Appeasing the wheezing: determinants and outcomes of respiratory disease in childhood

Asthma and cystic fibrosis are diseases which affect the lungs of children and adults. Previous research has shown that genetic and environmental factors during pregnancy and early childhood can contribute to the way children and young adults are affected by these lung diseases.

In her thesis, Emma Caffrey Osvald, PhD student at the Department of Medical Epidemiology and Biostatistics, looked for new factors that may influence the development and outcomes of asthma and cystic fibrosis. In the four included studies, Emma used data from a clinical cohort and national health and demographic registers and a quality register on individuals born in Sweden to shed light on potential factors which impact the course of asthma and cystic fibrosis. Her findings should be useful when creating clinical guidelines and policies for the prevention and management of respiratory disease in children and young adults.

What are the most important results in your thesis?

“In my first study, we show that mothers with asthma have an increased likelihood of having a child with asthma and that higher lung function in pregnancy is associated with a decreased likelihood of having a child with asthma. However, asthma or lung function in the mother does not impact childhood growth. In the second study, we see that parental social standing (socioeconomic status, measured as parents’ education and income) is associated with the onset of asthma in childhood. By comparing the social standing and onset of asthma among first cousins we see that parental education may be directly linked to the onset of asthma. In the third study, we also show that there is a connection between having asthma in childhood or young adulthood and death between 1 to 25 years of age. The likelihood of death between 1 to 25 years of age is higher if the person also has a life-limiting disease but not altered by the parents social standing at the child’s birth. In the final study, we see some association between low parental social standing and severe disease and lung function decline among persons with cystic fibrosis, however low parental social standing does not impact growth. So we found that there are factors in the parents (including during the pregnancy and social standing) which impacts the onset of asthma. Asthma increases the risk of mortality between 1 to 25 years and low parental social standing is shown to be associated with severe disease and lung function decline in persons with cystic fibrosis.”

Why did you become interested in this topic?

“I have wanted to learn more about epidemiology ever since my ex-job project as a medical student and these PhD projects have allowed me, as a paediatric pulmonologist, to explore the factors which influence onset and outcomes for children and young adults with respiratory disease. Asthma and CF are two chronic diseases which we meet as part of our routine clinical practice and for me it has been really interesting to avail of both clinical data and national register data and a variety of statistical methods to further our understanding of these diseases.“

What do you think should be done in future research?
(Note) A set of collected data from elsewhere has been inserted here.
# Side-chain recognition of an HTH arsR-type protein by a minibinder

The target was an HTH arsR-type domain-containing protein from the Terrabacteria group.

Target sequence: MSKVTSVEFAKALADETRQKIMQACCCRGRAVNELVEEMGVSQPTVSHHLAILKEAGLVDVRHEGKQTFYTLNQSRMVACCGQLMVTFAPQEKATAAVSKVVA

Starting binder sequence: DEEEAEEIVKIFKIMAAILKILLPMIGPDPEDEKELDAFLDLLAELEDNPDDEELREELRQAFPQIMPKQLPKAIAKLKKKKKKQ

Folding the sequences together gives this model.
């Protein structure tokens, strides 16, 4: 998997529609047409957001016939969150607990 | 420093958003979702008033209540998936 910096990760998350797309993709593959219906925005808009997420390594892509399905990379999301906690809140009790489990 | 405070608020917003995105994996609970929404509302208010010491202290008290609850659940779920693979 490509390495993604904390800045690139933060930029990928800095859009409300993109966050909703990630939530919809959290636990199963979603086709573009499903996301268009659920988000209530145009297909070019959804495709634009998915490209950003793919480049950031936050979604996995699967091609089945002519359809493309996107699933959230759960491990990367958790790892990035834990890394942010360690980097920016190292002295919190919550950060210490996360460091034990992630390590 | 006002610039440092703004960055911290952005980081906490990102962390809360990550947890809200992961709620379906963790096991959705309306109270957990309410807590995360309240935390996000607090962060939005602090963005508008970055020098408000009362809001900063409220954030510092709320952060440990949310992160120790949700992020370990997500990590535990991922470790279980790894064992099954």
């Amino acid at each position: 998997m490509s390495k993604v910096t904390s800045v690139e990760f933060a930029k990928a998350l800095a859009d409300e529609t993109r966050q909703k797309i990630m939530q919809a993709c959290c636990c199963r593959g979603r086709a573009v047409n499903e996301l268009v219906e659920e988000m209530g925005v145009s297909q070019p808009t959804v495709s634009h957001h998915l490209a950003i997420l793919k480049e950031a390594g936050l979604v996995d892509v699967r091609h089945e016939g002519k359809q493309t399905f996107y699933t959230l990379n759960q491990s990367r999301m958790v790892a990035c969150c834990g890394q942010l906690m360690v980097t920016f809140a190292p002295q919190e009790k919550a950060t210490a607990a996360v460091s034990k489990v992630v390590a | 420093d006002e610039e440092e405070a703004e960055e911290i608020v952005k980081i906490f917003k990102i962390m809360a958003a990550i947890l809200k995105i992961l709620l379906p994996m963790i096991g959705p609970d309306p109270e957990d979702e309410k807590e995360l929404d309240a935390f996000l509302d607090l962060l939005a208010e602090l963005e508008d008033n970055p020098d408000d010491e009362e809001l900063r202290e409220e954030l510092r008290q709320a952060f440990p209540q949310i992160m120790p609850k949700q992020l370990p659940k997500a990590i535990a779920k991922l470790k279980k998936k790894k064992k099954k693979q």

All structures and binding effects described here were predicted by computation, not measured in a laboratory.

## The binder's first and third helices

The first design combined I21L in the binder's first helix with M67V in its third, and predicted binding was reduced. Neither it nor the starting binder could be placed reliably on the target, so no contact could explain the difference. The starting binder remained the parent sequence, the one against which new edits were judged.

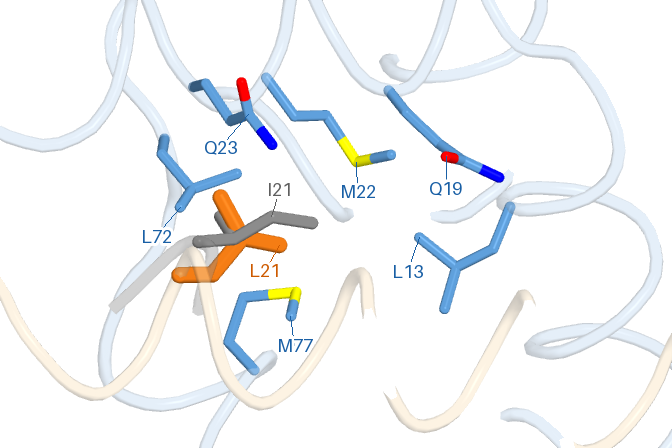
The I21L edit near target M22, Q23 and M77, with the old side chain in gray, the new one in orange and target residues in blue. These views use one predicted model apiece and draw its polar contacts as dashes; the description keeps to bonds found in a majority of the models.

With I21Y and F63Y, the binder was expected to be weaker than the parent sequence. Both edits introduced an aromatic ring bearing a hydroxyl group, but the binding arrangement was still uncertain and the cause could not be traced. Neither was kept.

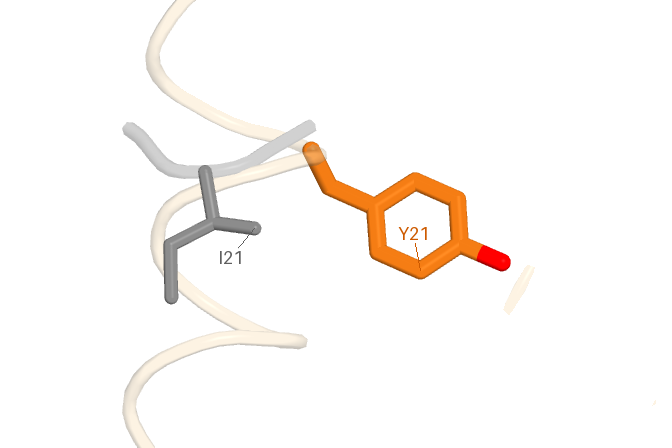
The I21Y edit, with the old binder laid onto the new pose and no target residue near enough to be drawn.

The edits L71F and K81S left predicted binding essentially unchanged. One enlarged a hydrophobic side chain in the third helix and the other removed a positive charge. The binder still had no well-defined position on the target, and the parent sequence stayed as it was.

“Areas which will interest me in my future research continues to be the determinants and outcomes of respiratory disease in childhood. For me, the future of register-based research lies in the combining of clinical data with register data. There is more to explore in regards to risk factors for acute respiratory disease such as severe pneumonia and empyema, but also the outcomes for persons with asthma and CF, such as presence of comorbidity or educational attainment.”